Our numerical experiments also reveal the existence of a large inter-model spread regarding the strength of the North Atlantic teleconnections. In particular, they show that, if all models simulate a tropical Pacific cooling in response to a North Atlantic warming, the amplitude of this tropical Pacific cooling differs by a factor of ten across models, highlighting considerable uncertainties in our ability to predict accurately such a response. We demonstrated that these uncertainties are coming from different model mean precipitation biases in the tropical Atlantic.

The INADEC project also revealed a considerable inter-model uncertainty in the wintertime European climate response to the observed North Atlantic decadal variability, with models simulating opposite responses. Such inter-model inconsistency casts doubt on the physical link on this observed teleconnection and/or on the ability of the models to simulate it.


The origin of the North Atlantic decadal prediction skill has been linked to the predictability of the oceanic heat transport anomalies. In particular, the evolution the oceanic heat transport since 1950 is consistent with the idea of a lagged oceanic response to a specific long lasting (~10 years) atmospheric forcing during winter. To evaluate whether climate models are able to reproduce such mechanism, we performed experiments with three climate models in which additional surface heat, fresh water and momentum fluxes, characteristic of this specific atmospheric forcing, are given to the ocean component of the fully coupled models during 10 consecutive winters over the North Atlantic region.
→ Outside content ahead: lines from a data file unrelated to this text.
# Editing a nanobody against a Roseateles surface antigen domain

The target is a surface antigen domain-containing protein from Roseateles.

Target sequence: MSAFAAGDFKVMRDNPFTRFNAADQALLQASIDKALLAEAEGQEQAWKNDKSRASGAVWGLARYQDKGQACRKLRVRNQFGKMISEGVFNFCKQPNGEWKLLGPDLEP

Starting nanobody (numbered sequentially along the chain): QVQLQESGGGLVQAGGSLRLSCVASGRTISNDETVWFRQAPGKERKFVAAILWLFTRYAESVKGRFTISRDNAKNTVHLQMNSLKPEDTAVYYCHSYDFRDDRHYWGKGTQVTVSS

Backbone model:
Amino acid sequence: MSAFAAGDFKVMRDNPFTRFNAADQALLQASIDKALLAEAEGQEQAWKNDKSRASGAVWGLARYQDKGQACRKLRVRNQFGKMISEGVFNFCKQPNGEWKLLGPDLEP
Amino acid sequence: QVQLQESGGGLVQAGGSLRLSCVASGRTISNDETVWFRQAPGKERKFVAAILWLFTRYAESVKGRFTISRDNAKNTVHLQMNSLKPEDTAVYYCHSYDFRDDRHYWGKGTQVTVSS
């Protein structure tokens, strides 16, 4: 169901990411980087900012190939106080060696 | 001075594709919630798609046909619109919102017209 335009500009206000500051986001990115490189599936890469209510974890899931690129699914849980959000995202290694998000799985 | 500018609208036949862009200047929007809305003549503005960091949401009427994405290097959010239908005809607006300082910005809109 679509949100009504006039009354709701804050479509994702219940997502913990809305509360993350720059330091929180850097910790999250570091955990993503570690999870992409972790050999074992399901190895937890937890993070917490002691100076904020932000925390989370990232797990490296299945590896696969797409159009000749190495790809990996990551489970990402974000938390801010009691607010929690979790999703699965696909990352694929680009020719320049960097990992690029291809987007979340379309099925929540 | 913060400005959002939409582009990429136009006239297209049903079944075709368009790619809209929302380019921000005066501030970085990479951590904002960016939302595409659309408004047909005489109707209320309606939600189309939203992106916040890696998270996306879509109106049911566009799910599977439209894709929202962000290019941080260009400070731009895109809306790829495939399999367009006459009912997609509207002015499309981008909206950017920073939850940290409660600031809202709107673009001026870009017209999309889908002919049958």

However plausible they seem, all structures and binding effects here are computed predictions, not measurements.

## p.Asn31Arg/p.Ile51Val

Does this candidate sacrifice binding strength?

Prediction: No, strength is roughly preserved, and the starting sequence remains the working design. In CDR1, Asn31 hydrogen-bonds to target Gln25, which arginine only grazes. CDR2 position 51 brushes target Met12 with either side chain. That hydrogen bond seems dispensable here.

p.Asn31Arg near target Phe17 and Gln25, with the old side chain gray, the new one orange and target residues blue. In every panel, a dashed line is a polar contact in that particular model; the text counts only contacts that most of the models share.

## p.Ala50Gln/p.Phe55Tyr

Then, the models are let freely adjusting to the atmospheric impulse forcing (i.e. integrated another 20 years after the end of the 10yr long forcing).

Results from those experiments show that for all models the persistent atmospheric forcing leads first to a subpolar North Atlantic cooling of about -0.3ºC followed by a ~0.3ºC warming. Yet, the timing of the response is very different between models, with a maximum warming simulated after 15 to 25 years, depending on the model. Such a disagreement casts doubt on the ability of current climate models to simulate the mechanisms controlling the AMV and its predictability.

The results from the INADEC project reveal the current obstacles that limit our ability to predict the climate impacts of the North Atlantic decadal variability. By exposing those limiting causes, including specific model shortcomings and decadal forecast initialization methods, those results will steer new research towards the critical points to ameliorate in order to improve decadal climate predictions and eventually provide accurate and valuable information for the industry/energy sectors as well as for policy makers.